I was having a gander when Dave Deer grabbed my arm, saying urgently, "Kylie, you've got a car?"
I pointed. "Down the street."
His fingers tightened until I gave a yelp. "The exit to our parking garage is blocked. I'm relying on you to get Perkins out of here before the media trucks arrive."
"He won't come with me. Take a look at him."
Hard to believe the bloke hadn't run out of steam: He was still spewing curses at the top of his voice.
"I'll handle Perkins. Start your car and get ready to get him out of here."
Dave Deer was as good as his word. Two minutes later he was bundling Perkins into the passenger seat.
"How'd you do that?" I asked, amazed. The director had even shut up.
"Half price on all future therapy." He looked up as a network TV truck roared up, closely followed by a second media vehicle. Cameras, reporters, and support staff spilled out at a run.
Deer slapped the roof of my car. "Get going!"

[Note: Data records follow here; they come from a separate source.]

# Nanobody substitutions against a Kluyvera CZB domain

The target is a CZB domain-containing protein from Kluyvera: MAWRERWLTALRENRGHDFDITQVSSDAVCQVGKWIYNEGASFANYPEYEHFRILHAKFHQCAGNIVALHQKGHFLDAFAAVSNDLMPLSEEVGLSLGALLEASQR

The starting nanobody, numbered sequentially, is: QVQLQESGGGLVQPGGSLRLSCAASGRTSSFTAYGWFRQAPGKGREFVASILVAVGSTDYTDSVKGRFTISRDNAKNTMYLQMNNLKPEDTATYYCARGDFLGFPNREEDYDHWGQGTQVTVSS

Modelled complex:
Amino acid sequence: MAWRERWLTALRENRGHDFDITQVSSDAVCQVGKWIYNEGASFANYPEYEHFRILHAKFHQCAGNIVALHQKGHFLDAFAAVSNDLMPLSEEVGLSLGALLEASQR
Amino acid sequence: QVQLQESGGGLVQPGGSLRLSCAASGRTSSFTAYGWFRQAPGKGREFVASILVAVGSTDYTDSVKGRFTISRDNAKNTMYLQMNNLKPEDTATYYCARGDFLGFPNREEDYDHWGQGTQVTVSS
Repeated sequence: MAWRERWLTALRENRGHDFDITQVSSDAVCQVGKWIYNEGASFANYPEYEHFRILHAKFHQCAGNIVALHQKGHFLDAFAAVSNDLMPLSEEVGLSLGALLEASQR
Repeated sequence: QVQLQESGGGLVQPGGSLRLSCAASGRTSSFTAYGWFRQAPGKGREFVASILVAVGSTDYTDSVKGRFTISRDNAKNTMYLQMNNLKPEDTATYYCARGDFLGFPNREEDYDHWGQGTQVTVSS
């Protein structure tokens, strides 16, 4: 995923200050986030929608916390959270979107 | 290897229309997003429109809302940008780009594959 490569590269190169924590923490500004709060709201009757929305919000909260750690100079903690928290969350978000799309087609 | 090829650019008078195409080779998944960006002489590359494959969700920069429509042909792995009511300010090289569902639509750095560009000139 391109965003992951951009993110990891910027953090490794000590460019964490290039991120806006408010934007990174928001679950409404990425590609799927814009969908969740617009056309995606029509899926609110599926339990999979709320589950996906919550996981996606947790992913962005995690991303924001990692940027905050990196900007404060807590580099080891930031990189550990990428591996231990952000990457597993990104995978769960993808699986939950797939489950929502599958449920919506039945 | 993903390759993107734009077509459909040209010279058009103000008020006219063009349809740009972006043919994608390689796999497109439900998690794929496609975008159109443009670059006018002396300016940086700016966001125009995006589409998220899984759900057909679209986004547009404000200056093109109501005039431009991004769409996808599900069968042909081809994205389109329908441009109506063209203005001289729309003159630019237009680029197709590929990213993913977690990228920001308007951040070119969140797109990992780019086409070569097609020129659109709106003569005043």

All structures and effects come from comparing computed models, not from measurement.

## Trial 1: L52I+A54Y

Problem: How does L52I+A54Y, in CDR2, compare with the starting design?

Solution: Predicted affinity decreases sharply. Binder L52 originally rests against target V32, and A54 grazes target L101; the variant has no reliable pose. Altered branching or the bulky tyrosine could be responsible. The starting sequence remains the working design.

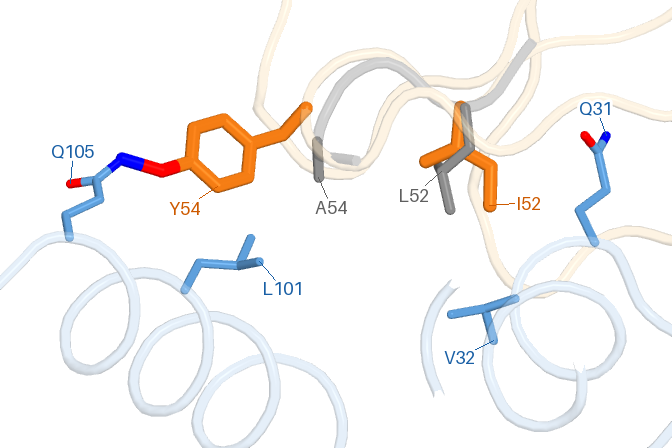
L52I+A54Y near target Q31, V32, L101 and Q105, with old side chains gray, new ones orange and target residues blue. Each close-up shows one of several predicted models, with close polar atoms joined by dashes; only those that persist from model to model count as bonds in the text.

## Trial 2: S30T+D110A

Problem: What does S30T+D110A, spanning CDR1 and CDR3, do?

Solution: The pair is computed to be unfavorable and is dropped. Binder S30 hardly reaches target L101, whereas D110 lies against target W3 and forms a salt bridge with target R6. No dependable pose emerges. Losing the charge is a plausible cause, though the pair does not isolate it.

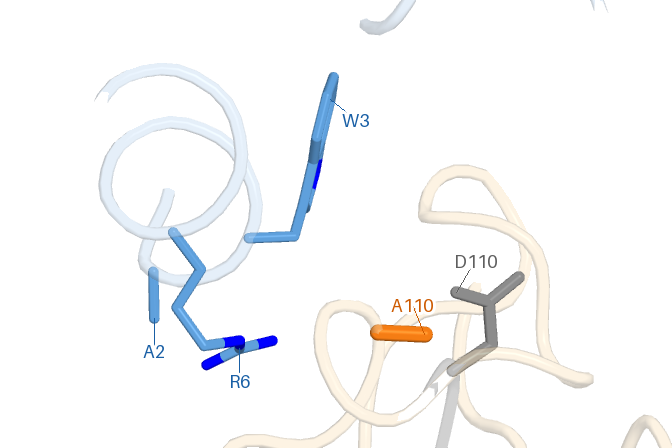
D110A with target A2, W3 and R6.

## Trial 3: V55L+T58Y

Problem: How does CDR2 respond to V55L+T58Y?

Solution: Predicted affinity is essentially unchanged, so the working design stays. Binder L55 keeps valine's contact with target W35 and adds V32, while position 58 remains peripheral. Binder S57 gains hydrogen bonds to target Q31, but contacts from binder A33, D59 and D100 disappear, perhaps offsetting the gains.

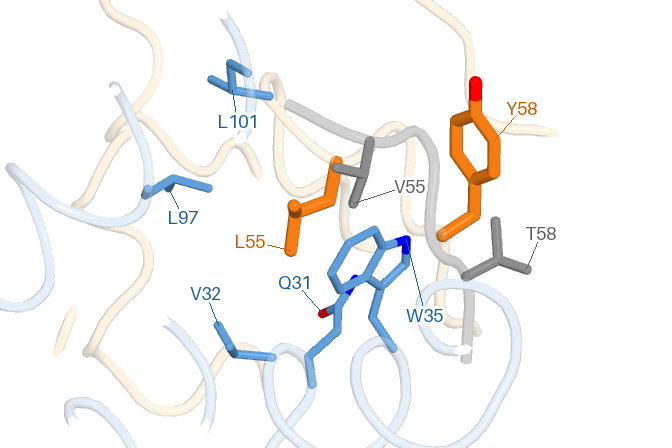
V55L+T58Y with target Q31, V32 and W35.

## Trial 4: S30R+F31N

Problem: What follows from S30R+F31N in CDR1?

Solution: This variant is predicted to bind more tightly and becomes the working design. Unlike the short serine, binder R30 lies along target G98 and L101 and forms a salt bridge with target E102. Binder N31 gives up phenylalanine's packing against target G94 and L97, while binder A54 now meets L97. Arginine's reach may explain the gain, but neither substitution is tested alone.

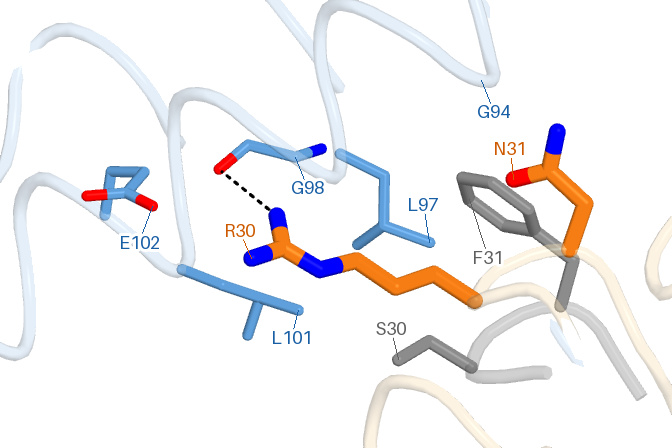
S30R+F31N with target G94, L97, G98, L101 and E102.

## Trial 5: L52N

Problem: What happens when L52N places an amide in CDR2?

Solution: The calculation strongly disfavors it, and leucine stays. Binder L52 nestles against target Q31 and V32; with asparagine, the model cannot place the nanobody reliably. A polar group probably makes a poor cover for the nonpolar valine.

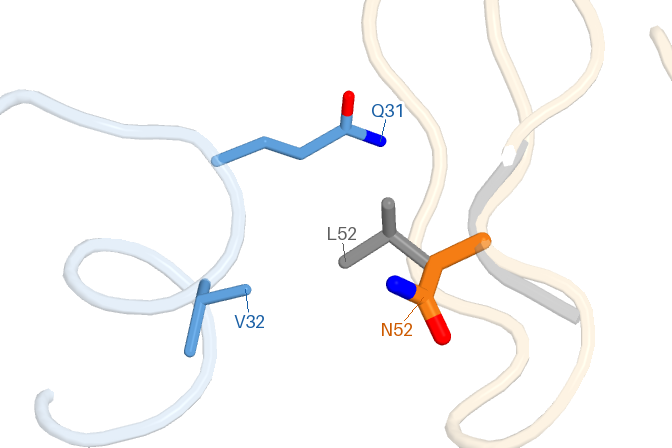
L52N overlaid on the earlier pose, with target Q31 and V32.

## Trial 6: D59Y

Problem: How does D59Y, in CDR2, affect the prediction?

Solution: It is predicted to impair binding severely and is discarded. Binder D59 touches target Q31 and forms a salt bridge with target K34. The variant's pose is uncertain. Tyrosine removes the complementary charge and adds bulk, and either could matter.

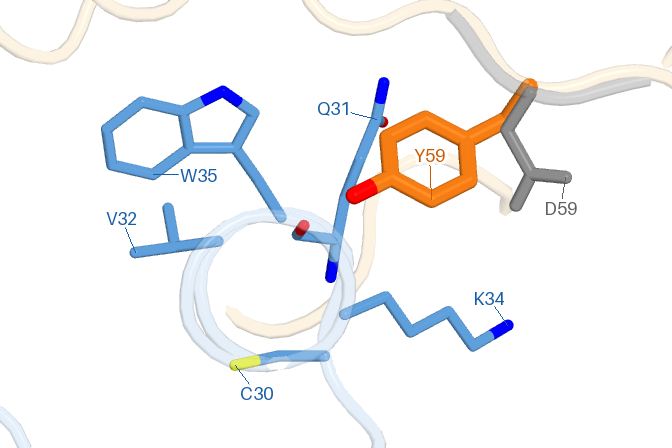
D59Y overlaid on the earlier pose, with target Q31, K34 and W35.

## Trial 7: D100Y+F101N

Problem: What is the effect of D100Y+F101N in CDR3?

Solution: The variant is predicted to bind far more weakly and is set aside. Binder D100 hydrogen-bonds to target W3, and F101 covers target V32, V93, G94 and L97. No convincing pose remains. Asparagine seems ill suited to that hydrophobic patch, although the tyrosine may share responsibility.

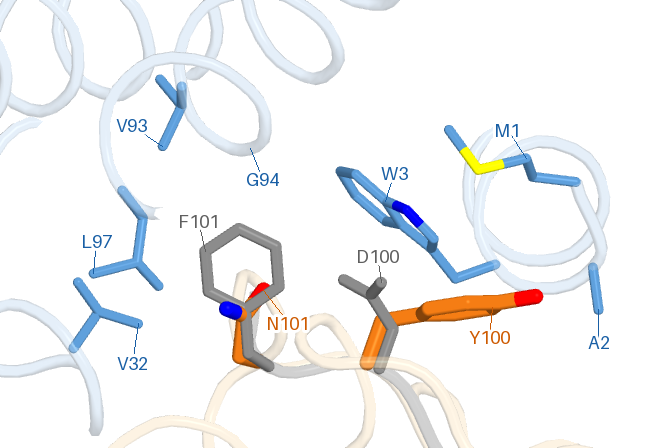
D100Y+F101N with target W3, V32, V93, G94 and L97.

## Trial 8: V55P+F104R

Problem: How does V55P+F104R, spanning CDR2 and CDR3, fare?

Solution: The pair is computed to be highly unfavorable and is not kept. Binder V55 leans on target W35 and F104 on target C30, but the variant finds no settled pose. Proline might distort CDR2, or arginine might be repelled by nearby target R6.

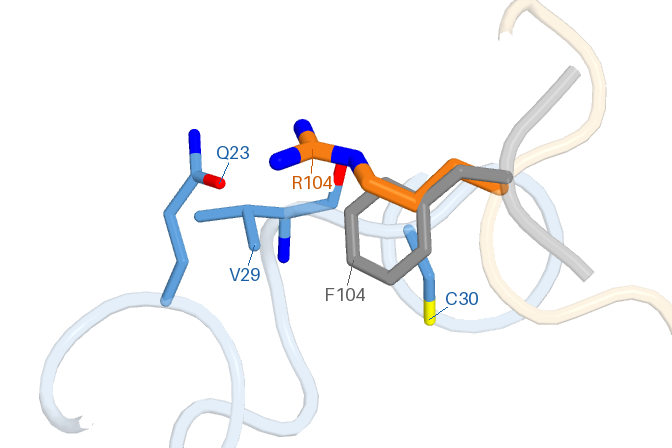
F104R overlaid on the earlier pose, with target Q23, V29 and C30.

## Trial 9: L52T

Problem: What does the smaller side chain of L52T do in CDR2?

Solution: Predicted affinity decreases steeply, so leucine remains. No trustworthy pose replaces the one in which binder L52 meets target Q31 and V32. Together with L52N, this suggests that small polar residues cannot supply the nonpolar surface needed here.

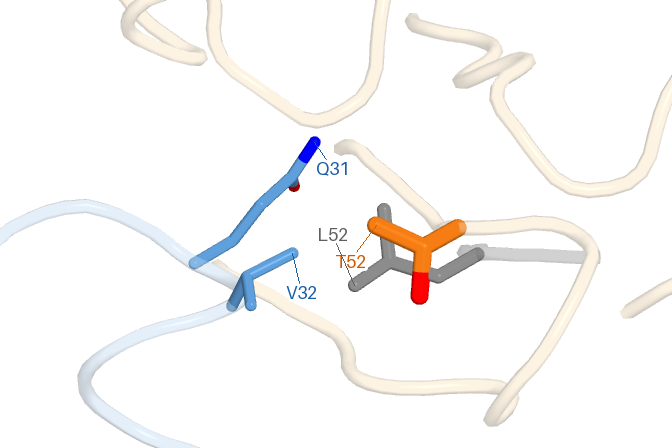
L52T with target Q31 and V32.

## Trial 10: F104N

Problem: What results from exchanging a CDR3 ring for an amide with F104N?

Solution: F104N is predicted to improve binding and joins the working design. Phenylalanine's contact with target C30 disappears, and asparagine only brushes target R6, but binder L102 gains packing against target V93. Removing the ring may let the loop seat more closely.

I set off sedately, even signaled that I was pulling out, not that anyone was looking. Everyone was hurrying to view the corpse of the Hummer, probably hoping there were other corpses too. Everyone except a lone parking cop, who was methodically writing tickets. I had the bizarre thought that when she worked her way up the row she'd give a ticket to the wrecked Hummer for being blown up while parked illegally in a handicapped zone.